標高400メートルの山の尾根は、やたらと強い風が吹く。恐ろしくて近くのホテルへ逃げ込んだことがあるくらいだ。
数年前の11月、台風は上陸しないで沖を通過したのだが、山の木が相当倒れた。特に山桜が多かった。伊東、網代あたりでは、屋根が飛んでしまう被害が出たくらいだ。瞬間風速4,50メートルはあったのではないか。
台風と言えば、昭和33年の狩野川台風を思い出す。私の家は山の手だったので被害はなかったが、台風のあと学校に行ってみると、教室の机に花が活けられていた。確か、2つか3つだったと思う。小学2年生だったから、大して気にも留めなかったが、今そのことを記憶しているということは、意外とショックだったのかもしれない。なんと1269名が亡くなったのだ。
最近、奄美大島で大雨の被害が報じられているが、私はテトラポットを作るアルバイトで1,2か月住んだことがある。その時に聞いた話だが、
台風の通過中、余りに風が強くて危険なので、工事現場の飯場から町へ非難することにしたそうだ。その時、止めてあった車が宙に舞ってひっくり返ったそうだ。

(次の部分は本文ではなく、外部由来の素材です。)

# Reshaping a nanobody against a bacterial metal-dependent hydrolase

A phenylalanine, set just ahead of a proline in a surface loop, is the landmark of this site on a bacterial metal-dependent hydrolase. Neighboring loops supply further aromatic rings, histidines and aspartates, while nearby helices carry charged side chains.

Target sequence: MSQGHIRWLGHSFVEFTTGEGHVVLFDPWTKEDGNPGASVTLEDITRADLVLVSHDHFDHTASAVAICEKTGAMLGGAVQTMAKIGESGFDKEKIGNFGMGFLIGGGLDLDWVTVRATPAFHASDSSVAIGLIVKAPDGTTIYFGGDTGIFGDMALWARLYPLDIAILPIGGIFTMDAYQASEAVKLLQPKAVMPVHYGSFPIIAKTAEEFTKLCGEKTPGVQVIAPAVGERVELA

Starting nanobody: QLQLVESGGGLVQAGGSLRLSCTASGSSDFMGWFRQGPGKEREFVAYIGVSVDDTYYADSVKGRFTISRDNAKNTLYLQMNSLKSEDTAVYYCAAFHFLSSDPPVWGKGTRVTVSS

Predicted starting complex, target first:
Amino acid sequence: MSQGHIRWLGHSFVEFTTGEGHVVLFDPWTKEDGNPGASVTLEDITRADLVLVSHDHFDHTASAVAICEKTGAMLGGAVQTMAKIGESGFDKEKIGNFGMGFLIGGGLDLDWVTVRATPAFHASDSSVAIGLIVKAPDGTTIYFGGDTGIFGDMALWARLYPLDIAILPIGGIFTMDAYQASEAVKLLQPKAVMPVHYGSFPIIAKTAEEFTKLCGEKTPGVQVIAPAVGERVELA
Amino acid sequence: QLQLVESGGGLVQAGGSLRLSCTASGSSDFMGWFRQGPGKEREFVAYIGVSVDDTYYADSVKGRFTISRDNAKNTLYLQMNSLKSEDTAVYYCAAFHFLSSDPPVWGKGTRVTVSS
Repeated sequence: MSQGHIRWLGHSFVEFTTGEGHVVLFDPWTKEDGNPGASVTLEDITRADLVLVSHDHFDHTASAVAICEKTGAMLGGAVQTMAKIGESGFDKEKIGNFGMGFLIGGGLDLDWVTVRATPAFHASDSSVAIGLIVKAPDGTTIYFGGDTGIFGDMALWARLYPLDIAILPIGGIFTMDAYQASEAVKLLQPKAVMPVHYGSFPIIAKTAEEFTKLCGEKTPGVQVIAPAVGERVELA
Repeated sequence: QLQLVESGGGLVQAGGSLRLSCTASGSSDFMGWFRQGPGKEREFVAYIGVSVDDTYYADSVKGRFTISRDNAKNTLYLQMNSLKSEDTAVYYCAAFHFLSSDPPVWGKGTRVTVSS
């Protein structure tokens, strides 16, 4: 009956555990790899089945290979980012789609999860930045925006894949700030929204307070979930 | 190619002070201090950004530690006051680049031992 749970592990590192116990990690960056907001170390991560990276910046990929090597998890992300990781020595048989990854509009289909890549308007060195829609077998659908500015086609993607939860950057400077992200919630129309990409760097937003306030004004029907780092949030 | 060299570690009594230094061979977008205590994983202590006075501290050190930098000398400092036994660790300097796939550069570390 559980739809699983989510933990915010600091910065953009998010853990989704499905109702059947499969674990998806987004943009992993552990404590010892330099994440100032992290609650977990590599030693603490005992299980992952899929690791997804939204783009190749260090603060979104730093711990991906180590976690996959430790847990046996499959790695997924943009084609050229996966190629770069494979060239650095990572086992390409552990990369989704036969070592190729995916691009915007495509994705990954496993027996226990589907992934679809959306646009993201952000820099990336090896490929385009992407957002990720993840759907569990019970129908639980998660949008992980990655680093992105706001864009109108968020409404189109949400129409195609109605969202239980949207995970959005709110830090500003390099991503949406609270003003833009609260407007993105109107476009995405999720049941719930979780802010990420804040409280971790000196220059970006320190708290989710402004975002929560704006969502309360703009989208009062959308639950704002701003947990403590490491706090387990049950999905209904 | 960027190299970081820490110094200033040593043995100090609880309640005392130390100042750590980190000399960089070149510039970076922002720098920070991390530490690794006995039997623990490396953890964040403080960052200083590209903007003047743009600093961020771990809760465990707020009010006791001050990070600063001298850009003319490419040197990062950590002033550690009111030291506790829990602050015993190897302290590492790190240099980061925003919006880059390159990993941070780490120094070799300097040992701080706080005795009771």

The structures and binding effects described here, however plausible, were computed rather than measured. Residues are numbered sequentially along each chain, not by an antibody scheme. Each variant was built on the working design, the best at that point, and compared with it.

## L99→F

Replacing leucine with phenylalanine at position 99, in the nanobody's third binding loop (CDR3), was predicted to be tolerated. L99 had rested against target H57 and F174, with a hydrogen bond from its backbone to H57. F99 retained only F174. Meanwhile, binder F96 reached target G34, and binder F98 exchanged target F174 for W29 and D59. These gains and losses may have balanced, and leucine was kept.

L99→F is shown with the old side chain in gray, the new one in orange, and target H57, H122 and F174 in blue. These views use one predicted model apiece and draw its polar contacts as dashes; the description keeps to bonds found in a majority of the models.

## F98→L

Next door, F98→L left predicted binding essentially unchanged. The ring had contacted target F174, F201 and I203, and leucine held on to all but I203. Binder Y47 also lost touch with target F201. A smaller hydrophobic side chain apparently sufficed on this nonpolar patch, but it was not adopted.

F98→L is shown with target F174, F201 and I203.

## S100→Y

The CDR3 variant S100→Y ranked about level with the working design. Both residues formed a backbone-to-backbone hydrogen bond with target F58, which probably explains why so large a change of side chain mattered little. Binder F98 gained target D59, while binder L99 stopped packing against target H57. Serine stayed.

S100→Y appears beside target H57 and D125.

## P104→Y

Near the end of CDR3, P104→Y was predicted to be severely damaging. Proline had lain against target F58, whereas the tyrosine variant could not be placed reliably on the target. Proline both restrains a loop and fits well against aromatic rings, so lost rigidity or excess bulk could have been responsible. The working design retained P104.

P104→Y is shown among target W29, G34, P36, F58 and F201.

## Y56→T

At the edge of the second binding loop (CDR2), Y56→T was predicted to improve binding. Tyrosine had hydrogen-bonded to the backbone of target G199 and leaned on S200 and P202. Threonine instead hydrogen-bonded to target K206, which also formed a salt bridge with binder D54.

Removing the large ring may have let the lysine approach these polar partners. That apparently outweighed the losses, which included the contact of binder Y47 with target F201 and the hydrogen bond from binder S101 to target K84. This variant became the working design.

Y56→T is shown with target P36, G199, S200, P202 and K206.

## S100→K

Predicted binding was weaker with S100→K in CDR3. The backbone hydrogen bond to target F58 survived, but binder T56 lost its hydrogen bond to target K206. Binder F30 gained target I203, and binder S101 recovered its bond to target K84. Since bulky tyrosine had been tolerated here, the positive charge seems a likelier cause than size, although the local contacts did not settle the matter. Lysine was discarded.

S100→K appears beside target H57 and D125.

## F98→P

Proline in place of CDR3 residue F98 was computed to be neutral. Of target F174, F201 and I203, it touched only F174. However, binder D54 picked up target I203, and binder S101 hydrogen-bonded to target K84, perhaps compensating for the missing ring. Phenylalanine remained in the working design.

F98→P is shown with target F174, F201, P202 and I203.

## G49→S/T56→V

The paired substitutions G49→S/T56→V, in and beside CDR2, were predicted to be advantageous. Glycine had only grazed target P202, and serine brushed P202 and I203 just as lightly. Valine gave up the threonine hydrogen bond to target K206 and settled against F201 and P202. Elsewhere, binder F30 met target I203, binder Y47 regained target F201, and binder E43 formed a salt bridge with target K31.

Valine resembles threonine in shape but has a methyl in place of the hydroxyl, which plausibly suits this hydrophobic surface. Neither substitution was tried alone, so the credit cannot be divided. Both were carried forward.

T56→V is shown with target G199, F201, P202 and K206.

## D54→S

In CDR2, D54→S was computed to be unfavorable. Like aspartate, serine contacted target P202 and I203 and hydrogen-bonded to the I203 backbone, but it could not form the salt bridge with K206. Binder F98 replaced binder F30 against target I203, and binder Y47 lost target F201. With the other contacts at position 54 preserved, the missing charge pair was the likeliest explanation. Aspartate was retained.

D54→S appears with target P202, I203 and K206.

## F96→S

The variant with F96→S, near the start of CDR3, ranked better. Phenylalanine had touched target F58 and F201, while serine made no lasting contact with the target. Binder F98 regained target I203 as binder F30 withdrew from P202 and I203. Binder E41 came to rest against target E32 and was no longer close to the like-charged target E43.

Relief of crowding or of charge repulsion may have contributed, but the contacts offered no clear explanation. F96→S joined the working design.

その人たちの車は、人が乗っていた重みで助かったのだが、瞬間風速70メートルあったそうだ。
子供のころは、台風が接近すると、内心喜んだものだ。学校が休みになるし、川の水かさが増えて行くのを見に行ったり、停電のためロウソクの明かりで食事をするのが楽しかった。親の庇護下にいるということは、実に有難い。
この句、私の師匠・多留男先生の句だが、「日本固有の台風と茶漬けが合っていて、戸主の緊迫感がよく表れている」と、句会で西東三鬼に誉められたそうである。